Thursday, August 15, 2013

Through the doors and past the guards

Planning to study and ended up watching Pretty Little Liars and now blogging while I listen to all the covers I've missed out on. This has to stop happening. Trials is in less than a month, I'm not even half prepared. Then I see my cousin, doing the same programme I'm doing right now, same intake, just one different subject, and he's studying harder than a final year med school student. I feel so guilty just looking at him.

Last Sunday when I came back to KL, all I couldn't think of is the long long week ahead. And the days felt like forever. 1 hour classes felt like years, but then it's already Thursday again. How I wish I could just fast forward to December when I have all the freedom in the world.
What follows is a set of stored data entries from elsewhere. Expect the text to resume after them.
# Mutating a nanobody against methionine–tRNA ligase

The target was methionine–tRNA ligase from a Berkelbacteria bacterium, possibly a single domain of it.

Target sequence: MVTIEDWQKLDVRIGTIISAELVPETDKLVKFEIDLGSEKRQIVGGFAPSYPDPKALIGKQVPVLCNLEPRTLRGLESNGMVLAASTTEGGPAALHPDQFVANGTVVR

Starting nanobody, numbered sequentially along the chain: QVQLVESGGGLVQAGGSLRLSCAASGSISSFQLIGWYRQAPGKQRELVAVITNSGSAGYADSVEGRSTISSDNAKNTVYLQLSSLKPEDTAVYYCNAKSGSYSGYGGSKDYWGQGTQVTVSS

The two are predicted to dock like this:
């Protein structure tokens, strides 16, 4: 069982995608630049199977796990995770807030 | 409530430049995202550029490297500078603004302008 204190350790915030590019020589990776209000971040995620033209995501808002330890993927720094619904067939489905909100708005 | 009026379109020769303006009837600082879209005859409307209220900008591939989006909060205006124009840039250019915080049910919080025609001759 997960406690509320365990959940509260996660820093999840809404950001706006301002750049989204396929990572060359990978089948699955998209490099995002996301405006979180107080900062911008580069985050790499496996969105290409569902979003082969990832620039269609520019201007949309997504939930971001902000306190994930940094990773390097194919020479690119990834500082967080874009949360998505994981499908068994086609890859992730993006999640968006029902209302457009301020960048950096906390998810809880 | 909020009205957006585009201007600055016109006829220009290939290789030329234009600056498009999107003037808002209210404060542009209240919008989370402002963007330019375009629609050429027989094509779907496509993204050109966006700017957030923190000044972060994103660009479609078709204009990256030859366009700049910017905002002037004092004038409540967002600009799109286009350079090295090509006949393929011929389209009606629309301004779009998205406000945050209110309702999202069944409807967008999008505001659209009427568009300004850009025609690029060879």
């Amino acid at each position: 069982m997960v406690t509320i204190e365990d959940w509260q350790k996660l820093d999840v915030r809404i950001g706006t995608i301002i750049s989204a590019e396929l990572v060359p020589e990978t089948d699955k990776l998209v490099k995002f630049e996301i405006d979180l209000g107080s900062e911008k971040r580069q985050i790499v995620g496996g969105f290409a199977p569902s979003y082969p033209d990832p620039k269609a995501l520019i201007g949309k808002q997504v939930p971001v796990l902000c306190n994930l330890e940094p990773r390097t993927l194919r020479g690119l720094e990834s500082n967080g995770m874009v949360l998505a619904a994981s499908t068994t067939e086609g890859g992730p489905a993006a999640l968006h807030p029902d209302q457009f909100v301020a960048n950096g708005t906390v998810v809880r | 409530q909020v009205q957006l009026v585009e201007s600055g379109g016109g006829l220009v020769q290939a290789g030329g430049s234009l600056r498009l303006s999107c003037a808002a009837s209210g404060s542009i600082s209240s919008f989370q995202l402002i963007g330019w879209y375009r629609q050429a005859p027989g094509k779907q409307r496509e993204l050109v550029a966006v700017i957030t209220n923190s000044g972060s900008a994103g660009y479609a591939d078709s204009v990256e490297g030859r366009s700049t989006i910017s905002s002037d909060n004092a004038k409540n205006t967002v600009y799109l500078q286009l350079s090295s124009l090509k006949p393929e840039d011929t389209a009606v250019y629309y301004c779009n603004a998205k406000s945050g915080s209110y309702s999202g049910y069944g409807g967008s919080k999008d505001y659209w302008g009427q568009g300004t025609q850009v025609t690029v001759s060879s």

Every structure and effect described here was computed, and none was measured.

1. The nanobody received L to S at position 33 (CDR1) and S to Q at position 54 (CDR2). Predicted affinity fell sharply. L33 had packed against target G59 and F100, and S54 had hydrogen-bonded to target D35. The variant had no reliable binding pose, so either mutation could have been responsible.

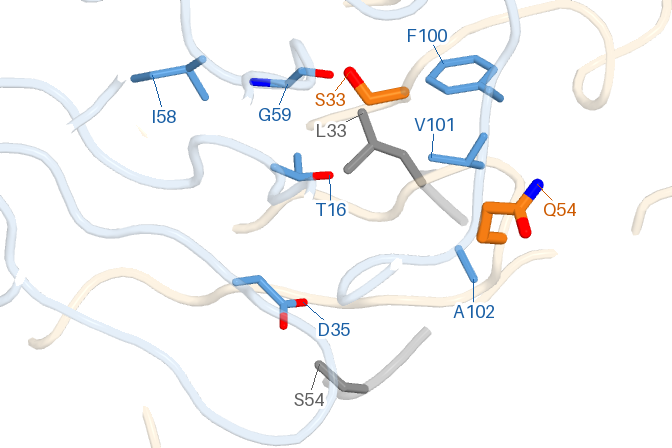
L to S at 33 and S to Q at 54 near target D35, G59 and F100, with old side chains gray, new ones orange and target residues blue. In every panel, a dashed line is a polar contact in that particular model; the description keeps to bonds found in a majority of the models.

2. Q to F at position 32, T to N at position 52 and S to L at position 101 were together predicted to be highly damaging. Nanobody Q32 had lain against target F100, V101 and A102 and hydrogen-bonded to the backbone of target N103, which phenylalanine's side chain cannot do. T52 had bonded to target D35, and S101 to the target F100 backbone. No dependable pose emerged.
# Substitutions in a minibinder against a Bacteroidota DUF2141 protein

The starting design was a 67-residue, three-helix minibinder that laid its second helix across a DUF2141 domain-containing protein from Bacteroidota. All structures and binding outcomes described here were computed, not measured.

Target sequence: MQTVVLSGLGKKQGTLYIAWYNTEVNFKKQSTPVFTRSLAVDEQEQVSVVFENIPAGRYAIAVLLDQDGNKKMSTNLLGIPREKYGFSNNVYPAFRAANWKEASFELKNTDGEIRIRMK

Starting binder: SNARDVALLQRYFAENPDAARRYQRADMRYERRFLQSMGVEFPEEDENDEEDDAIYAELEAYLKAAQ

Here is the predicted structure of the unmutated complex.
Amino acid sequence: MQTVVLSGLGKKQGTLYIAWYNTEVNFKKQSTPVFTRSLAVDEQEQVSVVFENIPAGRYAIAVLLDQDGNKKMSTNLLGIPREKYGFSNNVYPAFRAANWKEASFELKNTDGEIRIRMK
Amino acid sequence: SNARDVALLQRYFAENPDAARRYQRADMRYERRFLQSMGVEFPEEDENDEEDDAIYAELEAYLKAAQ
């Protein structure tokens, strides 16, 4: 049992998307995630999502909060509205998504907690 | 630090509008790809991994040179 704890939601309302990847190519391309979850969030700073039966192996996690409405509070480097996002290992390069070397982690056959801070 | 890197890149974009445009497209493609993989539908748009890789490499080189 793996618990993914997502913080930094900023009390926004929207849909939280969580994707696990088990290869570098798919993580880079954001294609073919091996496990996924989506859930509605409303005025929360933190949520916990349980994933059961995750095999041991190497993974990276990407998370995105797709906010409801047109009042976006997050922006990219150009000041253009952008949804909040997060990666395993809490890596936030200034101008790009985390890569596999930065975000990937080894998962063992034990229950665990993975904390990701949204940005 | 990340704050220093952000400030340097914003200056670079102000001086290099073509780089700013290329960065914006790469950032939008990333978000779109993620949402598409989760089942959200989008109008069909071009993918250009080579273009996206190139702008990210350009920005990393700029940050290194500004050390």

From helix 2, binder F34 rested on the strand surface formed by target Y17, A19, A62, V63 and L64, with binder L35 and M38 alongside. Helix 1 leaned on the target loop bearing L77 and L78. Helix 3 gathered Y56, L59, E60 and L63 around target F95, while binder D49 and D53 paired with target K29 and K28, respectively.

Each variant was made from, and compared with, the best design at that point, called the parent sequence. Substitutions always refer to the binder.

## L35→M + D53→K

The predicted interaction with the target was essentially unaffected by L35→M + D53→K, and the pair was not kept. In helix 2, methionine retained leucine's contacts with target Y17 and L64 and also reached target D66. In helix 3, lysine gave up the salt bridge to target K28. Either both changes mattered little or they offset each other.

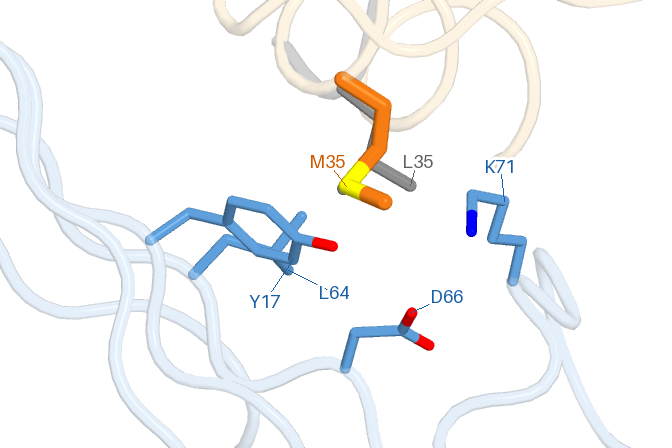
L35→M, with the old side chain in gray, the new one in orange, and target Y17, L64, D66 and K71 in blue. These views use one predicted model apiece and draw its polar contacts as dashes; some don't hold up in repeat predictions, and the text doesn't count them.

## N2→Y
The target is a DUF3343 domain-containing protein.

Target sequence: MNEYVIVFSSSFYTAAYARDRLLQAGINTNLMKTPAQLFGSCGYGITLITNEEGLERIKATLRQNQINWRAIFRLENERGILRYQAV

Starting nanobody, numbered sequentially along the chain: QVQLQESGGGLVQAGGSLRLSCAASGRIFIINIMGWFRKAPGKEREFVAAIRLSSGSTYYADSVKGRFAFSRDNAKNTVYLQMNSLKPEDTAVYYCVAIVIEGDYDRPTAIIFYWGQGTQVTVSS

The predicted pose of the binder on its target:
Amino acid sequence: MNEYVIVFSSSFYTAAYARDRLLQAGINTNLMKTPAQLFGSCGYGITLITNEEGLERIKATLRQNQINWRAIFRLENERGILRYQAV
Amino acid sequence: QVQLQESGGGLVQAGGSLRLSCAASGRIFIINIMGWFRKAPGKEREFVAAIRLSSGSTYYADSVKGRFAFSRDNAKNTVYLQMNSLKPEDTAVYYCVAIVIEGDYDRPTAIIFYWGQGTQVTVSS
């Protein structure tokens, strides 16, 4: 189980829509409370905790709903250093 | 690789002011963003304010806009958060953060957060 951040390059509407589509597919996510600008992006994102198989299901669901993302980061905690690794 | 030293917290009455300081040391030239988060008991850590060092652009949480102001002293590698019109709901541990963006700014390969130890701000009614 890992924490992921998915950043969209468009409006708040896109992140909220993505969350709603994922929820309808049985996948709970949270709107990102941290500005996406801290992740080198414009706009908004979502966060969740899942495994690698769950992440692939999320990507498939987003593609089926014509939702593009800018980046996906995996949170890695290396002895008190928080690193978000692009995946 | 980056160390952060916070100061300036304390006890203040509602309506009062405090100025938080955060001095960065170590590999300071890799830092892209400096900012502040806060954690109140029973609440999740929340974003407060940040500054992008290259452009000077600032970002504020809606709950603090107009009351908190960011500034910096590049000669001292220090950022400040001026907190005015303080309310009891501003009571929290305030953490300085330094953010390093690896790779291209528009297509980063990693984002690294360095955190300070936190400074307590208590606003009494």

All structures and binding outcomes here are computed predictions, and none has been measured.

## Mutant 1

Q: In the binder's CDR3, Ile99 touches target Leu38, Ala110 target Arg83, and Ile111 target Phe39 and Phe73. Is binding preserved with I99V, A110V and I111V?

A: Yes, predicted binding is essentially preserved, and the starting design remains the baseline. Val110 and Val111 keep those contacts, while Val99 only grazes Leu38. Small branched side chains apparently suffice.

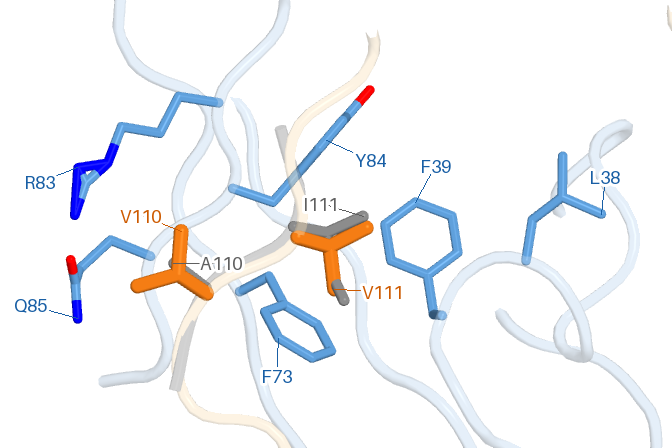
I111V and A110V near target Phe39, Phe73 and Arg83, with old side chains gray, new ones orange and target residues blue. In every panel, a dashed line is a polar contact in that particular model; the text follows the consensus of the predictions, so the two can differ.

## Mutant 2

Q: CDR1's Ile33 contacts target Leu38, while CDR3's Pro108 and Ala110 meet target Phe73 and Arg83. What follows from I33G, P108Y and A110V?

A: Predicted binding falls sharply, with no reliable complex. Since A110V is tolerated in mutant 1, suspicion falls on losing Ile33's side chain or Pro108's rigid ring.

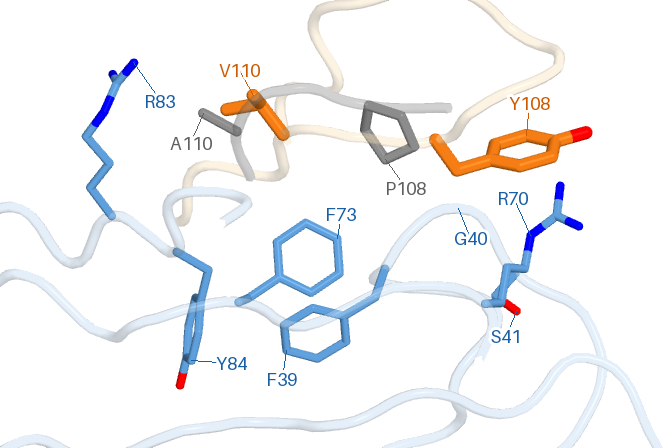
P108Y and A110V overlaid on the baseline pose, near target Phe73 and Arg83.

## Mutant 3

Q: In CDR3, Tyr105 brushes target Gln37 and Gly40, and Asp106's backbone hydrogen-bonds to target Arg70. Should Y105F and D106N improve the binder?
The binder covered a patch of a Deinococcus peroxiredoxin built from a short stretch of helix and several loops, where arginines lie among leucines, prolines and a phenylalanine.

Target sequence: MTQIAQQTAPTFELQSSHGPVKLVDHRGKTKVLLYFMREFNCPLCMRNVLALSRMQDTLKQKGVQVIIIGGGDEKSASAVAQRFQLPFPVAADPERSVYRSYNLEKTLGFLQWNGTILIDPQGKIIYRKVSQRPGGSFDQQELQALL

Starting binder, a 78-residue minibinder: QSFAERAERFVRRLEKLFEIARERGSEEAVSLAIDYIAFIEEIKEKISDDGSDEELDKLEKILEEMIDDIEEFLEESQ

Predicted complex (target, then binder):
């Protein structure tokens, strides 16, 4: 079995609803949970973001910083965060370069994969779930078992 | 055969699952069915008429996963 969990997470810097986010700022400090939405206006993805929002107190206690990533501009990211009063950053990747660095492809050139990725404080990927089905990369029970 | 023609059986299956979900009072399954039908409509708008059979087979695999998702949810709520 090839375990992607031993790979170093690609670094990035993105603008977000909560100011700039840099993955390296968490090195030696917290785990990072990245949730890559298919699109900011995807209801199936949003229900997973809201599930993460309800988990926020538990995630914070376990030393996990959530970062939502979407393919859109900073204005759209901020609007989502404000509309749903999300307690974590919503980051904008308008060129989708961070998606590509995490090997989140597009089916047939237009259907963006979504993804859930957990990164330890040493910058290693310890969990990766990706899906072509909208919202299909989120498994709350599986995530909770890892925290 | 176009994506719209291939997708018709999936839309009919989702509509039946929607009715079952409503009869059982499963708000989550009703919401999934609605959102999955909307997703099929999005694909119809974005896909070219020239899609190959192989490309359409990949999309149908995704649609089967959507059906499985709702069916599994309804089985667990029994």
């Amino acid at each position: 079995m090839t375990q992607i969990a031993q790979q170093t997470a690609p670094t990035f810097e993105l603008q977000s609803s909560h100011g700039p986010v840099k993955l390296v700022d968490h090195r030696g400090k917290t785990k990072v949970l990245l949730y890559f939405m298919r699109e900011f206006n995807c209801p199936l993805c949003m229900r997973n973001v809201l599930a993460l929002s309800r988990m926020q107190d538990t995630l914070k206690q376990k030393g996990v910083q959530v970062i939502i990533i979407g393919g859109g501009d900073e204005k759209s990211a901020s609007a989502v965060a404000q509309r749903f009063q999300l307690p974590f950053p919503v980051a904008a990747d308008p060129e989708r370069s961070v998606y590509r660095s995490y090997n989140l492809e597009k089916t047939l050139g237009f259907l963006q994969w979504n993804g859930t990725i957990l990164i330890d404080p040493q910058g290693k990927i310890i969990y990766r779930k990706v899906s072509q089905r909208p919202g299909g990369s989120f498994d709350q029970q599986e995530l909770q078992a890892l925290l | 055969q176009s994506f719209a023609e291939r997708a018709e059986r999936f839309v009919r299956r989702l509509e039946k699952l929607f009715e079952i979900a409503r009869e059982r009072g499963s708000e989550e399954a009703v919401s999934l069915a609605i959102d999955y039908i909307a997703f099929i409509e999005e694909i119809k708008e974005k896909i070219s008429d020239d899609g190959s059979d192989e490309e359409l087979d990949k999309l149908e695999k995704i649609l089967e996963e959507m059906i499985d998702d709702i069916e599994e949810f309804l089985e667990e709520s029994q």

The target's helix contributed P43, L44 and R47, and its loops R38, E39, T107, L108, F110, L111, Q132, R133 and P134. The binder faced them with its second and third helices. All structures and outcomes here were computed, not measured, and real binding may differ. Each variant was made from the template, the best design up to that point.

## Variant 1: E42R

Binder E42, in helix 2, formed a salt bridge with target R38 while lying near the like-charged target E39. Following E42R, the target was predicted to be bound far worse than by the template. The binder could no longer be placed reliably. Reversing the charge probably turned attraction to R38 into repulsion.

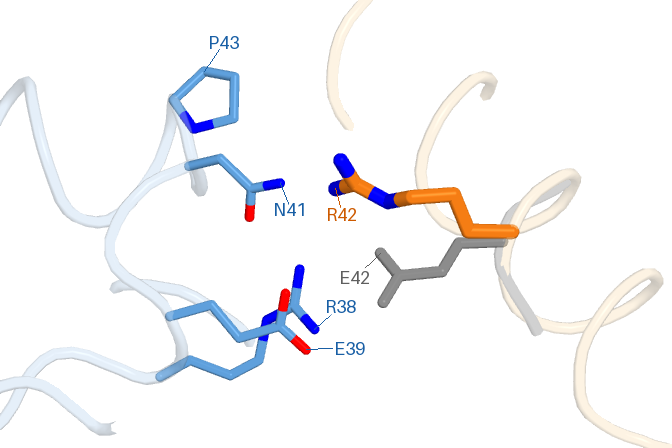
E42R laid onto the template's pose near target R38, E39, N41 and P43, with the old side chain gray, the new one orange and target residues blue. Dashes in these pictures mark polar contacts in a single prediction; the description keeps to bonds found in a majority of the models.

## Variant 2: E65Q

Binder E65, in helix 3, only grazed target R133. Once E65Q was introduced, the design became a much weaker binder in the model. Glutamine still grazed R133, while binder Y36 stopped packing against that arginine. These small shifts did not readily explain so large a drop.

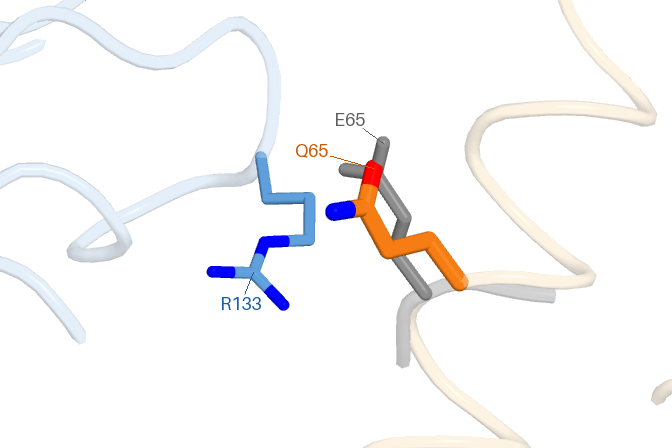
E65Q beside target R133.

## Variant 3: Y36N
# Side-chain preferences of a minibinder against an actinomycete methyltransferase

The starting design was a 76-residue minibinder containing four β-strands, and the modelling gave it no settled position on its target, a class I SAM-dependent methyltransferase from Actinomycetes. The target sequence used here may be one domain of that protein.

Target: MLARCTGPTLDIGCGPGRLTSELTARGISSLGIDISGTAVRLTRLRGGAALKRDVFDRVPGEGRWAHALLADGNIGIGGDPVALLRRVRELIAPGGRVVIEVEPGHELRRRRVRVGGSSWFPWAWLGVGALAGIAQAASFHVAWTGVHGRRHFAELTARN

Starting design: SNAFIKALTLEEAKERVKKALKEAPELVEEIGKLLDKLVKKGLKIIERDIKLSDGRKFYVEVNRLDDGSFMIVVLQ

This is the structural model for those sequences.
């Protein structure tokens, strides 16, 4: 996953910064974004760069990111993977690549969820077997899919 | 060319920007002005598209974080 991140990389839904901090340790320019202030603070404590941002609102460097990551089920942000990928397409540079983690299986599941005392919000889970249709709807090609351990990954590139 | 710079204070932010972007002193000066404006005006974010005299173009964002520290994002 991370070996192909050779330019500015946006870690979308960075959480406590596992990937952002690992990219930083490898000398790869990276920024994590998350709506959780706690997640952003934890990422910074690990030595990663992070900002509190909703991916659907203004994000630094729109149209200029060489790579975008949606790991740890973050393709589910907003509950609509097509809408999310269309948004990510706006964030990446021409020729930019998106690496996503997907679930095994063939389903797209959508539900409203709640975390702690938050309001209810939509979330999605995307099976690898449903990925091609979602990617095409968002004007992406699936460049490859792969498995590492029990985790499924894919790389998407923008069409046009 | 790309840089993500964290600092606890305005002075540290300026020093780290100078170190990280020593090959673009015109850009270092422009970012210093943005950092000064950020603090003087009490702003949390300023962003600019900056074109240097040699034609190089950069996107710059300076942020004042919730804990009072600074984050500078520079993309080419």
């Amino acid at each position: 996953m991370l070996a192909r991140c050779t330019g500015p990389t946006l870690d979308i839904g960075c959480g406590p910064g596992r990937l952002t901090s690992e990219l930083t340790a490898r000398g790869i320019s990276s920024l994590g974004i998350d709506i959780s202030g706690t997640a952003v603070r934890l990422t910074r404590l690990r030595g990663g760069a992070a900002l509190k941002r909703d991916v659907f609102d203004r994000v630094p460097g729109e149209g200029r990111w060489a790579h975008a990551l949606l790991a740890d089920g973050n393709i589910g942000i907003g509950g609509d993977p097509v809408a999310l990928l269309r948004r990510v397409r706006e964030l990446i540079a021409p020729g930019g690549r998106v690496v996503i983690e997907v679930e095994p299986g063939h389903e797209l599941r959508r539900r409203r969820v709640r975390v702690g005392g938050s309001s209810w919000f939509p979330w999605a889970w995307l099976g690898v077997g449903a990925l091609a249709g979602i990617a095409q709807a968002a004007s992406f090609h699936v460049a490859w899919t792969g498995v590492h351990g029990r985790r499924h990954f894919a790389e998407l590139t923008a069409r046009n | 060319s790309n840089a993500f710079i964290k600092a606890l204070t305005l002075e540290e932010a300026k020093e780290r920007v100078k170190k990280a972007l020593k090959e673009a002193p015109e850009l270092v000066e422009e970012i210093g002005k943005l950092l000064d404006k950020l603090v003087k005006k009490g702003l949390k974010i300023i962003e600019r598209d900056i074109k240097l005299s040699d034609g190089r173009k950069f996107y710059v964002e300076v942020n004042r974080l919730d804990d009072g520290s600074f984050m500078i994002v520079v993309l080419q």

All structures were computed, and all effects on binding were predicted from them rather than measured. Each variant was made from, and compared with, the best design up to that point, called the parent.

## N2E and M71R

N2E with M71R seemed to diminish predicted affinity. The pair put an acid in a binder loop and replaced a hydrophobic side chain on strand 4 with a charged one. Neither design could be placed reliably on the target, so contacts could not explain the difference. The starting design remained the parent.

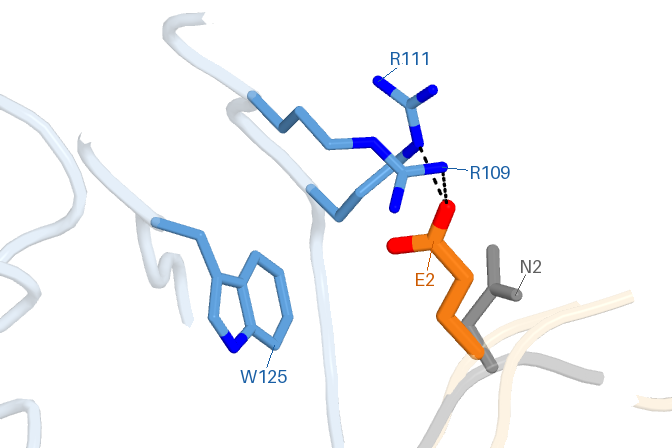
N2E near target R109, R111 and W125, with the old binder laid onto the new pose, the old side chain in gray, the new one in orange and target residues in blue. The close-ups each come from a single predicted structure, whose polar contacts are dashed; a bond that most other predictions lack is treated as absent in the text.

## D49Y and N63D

I swear, I'll go to somewhere, anywhere, with a bunch of people I'm really comfortable with and have fun like nothing else matters.

The last time I had this was 3 years ago. It was the best feeling ever. EVER. I didn't take any calls, I didn't go on the internet. I basically moved my life to Japan for 2 weeks. I came back as a different person, to a different life and I really wanna do that again. I want a trip where the only people you are in contact with are those you met along the way and the ones you went with. A trip where you don't have to give two craps about what's going on in the world. I know it's really hard to get something like that, but I really wish I'd have the chance to do it again.

Sometimes, you just need a clean break from reality and go live in a fairytale for a little while and be a little more self centered. Forget what the world expects from you and focus on what you want for yourself, genuinely. 



One of my favourite pictures, at my favourite place in the entire world.
Man I miss this castle.
I'd be a janitor there if it means I get to stare at it everyday. I wanna celebrate my 21st birthday there, get married there, bring all my kids there and have them fall in love with it too.

Well, enough of day (or night) dreaming. Reality is, I have a really important exam that practically defines my future in 2 months, and I can't afford to let anything go wrong. Come to think of it, it all makes sense. I need to study, to get into some really good university, where I'll meet the love of my life and he'll bring me to Disneyland on my 21st birthday. I get employed with some really impressive pay once I graduate and earn enough money for a wedding in Disneyland and I SHALL LIVE HAPPILY EVER AFTER.

So hence, I need to study. So I can get married in Disneyland. It all makes perfect sense.